Brief: Transcribe exactly the span of lines that begins the records and ends with the line holding "Computed backbone of", both boundary lines included.

Data shown:

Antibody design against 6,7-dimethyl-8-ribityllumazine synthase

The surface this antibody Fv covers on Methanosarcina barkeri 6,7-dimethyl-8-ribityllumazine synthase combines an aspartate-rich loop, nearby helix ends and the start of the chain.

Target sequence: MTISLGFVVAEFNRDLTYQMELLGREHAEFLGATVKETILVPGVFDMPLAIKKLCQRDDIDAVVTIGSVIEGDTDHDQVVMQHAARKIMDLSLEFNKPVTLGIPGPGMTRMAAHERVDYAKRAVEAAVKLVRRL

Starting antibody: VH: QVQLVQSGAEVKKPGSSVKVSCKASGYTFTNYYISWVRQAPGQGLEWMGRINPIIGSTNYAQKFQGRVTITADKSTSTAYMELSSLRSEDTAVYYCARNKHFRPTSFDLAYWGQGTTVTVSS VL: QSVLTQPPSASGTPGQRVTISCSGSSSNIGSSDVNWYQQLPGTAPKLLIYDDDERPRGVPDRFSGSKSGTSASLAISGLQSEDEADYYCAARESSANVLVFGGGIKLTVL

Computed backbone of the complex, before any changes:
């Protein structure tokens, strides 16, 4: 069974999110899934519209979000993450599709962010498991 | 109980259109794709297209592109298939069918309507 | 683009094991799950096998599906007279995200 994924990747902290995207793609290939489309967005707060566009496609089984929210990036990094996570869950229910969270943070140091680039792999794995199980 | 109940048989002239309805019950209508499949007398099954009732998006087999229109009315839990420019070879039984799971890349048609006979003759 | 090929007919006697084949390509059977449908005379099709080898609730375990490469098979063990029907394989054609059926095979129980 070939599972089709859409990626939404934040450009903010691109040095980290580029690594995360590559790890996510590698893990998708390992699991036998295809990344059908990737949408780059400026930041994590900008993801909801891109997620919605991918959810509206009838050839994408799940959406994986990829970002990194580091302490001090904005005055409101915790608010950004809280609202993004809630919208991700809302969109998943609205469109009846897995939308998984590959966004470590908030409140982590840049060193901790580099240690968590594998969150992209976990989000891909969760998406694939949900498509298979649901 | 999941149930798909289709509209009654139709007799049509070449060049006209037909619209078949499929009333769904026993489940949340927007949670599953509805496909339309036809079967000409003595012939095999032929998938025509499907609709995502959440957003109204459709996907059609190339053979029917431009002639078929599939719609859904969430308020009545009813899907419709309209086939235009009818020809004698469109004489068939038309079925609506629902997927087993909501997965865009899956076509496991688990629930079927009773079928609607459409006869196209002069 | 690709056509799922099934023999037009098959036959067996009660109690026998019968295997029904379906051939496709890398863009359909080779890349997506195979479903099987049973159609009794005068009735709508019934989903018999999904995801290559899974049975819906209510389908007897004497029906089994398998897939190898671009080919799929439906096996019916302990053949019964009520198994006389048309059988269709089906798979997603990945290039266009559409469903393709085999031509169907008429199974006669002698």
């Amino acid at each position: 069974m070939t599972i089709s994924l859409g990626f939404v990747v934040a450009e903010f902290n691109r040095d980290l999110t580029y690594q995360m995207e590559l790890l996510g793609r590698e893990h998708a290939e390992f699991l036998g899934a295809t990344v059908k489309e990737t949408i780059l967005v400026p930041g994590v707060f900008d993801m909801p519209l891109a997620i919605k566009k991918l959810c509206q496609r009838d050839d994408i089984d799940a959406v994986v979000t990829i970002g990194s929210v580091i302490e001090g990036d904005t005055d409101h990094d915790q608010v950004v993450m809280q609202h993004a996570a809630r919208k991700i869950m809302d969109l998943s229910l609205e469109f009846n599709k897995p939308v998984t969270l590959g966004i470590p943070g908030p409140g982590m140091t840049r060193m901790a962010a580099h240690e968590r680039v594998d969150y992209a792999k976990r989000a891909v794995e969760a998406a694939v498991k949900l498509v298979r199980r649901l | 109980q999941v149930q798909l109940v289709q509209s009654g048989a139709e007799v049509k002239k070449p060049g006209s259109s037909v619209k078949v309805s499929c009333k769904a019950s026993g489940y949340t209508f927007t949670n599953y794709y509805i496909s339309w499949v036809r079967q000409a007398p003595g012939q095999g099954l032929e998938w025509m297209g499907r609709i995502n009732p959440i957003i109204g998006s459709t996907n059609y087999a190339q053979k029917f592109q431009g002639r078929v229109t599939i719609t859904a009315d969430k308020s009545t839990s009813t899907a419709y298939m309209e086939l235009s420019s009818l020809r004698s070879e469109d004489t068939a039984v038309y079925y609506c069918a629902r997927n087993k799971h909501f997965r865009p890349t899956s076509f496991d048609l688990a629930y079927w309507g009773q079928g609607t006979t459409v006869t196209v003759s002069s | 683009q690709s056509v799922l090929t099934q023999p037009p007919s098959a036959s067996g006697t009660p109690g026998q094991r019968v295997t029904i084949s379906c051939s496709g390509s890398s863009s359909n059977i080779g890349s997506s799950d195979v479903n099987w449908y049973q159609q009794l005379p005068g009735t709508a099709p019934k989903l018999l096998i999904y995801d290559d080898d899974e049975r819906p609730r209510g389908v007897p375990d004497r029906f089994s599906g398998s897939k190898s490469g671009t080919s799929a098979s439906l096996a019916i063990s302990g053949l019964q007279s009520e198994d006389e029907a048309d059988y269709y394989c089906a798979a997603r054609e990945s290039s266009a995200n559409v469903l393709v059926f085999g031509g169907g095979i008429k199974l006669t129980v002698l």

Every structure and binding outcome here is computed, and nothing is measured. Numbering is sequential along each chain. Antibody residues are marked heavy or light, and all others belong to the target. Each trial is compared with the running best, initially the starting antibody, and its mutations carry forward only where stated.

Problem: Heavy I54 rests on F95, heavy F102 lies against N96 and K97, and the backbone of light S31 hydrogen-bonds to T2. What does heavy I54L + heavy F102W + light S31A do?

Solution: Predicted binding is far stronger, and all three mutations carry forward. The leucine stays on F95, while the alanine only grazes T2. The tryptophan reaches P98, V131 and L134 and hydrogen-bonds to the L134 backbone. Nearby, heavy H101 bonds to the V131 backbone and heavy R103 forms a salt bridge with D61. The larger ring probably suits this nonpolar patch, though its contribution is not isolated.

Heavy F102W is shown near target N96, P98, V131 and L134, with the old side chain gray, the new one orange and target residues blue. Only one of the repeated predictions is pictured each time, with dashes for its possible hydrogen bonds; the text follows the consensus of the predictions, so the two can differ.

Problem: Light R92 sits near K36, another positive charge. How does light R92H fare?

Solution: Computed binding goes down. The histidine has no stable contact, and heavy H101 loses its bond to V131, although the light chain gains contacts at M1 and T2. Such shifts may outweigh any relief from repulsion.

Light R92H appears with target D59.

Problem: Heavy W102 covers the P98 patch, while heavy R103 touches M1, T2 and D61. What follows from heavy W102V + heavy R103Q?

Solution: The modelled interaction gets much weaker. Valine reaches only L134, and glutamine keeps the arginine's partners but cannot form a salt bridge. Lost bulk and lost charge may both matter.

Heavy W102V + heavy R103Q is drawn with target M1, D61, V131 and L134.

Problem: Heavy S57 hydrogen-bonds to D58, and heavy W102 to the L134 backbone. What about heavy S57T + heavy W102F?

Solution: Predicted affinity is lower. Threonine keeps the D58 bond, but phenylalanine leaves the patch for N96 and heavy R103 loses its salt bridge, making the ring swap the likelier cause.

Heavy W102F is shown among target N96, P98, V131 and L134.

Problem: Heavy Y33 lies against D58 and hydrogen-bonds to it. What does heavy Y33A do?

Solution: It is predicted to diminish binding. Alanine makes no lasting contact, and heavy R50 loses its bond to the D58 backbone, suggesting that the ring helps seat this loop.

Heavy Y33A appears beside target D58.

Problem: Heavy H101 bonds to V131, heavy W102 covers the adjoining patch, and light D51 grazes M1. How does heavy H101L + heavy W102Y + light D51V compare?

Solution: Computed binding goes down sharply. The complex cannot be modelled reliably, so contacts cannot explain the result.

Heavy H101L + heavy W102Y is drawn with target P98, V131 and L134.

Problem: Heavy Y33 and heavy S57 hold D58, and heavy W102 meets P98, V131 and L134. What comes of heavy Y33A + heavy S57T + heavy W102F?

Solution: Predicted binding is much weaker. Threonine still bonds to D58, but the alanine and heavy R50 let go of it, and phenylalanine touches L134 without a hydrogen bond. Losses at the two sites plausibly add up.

Exercise response:
Antibody design against 6,7-dimethyl-8-ribityllumazine synthase

The surface this antibody Fv covers on Methanosarcina barkeri 6,7-dimethyl-8-ribityllumazine synthase combines an aspartate-rich loop, nearby helix ends and the start of the chain.

Target sequence: MTISLGFVVAEFNRDLTYQMELLGREHAEFLGATVKETILVPGVFDMPLAIKKLCQRDDIDAVVTIGSVIEGDTDHDQVVMQHAARKIMDLSLEFNKPVTLGIPGPGMTRMAAHERVDYAKRAVEAAVKLVRRL

Starting antibody: VH: QVQLVQSGAEVKKPGSSVKVSCKASGYTFTNYYISWVRQAPGQGLEWMGRINPIIGSTNYAQKFQGRVTITADKSTSTAYMELSSLRSEDTAVYYCARNKHFRPTSFDLAYWGQGTTVTVSS VL: QSVLTQPPSASGTPGQRVTISCSGSSSNIGSSDVNWYQQLPGTAPKLLIYDDDERPRGVPDRFSGSKSGTSASLAISGLQSEDEADYYCAARESSANVLVFGGGIKLTVL

Computed backbone of the complex, before any changes:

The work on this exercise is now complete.